Published 18 May 2016

Grange Hill station sign on the station platform, behind a bench
Grange Hill station sign on the station platform

When I first moved to London, back in 1999, I pinned a London Underground map on the wall of the extremely expensive studio flat I rented in Ealing. On it, I highlighted the names of each of the tube stations I visited.

It was to be a record of exploration of a new city as I sought out the nooks and crannies of my new home, and a reminder that there were so many places to explore.

Of course as I settled down in London, I stopped updating the map, and one day it got thrown away completely. All these years later I’ve no real idea how much of Greater London I’ve visited, although a look at the most recent version of the map shows huge swathes of the capital I’ve never been to.

To be fair, much of it is just suburbia. I have been to Moor Park, to Hornchurch and to East Finchley, but I can’t honestly tell you a good reason to go make the effort to go there, because I didn’t see any. Such a reason may exist but what it is, I don’t know.

Which is why the desire to highlight every station name on the underground map withered and waned.

Despite that though, there was one tube station I had an aching to visit: Grange Hill. And a recent walk on the London LOOP gave me perfect excuse.

If you were exposed to children’s television between 1978 and 2008, you may guess why I was keen to visit.

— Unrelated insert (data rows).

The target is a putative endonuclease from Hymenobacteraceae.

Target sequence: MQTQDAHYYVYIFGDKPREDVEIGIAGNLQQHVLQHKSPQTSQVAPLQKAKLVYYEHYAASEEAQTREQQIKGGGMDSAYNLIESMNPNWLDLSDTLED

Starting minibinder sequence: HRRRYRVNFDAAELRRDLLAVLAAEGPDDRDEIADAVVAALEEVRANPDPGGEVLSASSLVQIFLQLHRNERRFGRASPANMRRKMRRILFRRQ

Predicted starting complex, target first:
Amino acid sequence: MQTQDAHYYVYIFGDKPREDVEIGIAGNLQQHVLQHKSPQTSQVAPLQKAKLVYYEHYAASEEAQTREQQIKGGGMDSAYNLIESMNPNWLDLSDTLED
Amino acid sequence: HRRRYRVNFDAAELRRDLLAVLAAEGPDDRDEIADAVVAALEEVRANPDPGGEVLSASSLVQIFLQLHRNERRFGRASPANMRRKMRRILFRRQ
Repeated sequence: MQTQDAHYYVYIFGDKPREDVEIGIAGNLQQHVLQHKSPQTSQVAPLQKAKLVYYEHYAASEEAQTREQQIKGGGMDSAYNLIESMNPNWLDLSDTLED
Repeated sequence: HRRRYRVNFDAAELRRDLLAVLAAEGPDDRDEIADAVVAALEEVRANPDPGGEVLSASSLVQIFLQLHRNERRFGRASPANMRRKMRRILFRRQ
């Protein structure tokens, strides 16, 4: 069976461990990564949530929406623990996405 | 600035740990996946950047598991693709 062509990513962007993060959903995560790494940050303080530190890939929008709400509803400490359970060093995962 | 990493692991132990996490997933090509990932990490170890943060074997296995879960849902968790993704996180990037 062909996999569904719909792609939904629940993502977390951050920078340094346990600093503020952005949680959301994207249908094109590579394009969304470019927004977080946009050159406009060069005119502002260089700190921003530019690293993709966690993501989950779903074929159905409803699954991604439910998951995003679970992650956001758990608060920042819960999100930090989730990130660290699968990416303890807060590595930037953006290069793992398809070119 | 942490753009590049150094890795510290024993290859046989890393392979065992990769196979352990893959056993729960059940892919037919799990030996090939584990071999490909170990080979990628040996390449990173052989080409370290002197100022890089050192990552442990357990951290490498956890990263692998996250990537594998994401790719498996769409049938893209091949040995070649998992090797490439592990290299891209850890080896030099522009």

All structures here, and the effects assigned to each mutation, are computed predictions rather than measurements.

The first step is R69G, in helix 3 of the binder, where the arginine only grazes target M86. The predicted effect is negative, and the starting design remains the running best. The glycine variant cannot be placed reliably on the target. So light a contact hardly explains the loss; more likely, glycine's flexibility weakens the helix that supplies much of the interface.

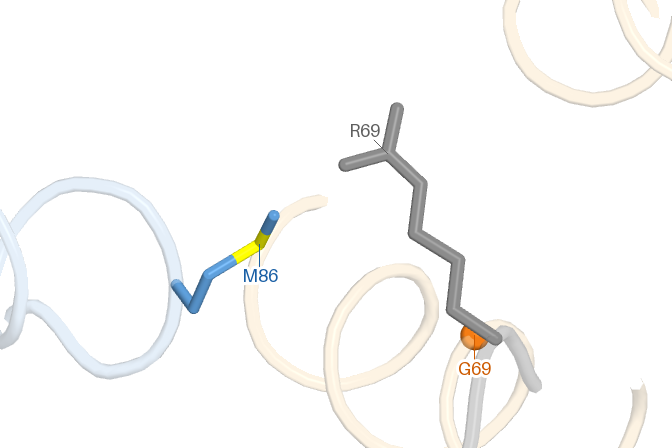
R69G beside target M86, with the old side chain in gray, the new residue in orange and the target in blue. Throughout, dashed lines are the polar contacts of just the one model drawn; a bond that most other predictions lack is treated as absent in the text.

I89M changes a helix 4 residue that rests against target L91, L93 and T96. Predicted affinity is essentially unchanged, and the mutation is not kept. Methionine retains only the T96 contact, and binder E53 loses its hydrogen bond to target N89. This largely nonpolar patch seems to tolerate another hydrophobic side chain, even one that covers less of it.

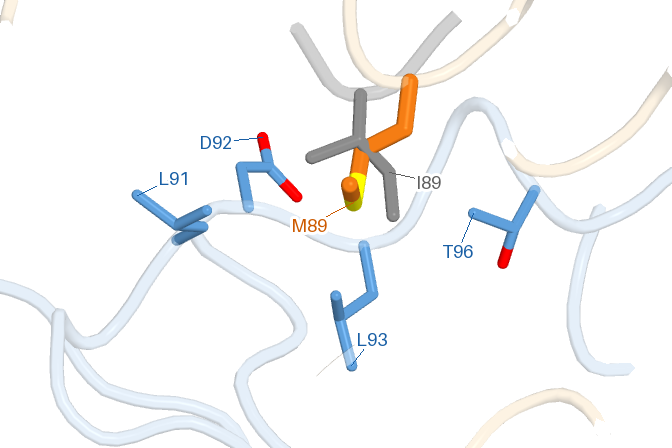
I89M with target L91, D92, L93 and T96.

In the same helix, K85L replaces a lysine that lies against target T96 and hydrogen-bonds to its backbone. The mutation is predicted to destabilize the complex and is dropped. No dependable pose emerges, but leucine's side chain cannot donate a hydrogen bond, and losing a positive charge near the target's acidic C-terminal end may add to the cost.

Of course the TV series Grange Hill was not set in Grange Hill, the district of Chigwell. It’s not really known why the school is called Grange Hill (the original plan was to call it ‘Grange Park’), nor where it’s supposed to be other than the in the fictional London Borough of Northam (well, until 2003 when it randomly moved to Liverpool) whilst the real Grange Hill locale is actually in Essex.

Indeed the shared name is the only link between the two. The real Grange Hill wasn’t used as a filming location or anything, and most of the episodes were filmed in West London or from the BBC’s Elstree studios. But despite the real Grange Hill having absolutely nothing to do with the TV series, I still felt inexplicably drawn to visit.

The London LOOP doesn’t go through Grange Hill, although it goes pretty close. The station itself is hardly a thriving metropolis. Indeed it’s the third least used on the whole of the Underground network, and it was only relatively recently that it (and it’s neighbours at Chigwell and Roding Valley) started opening beyond eight in the evening. With just three trains an hour in each direction, I opted not to alight and hang around, and simply stick my head out of the tube train door and grab a quick photo of the station sign. However it was a firm achievement unlocked.

Truth be told, had it not been for the LOOP I would probably have never made it to Grange Hill at all. There was simply no real need. It is just a piece of suburbia on the edges of London. Nothing more to see than any other piece of the London suburbs. But the LOOP gave me an excuse. And I was more than glad it did.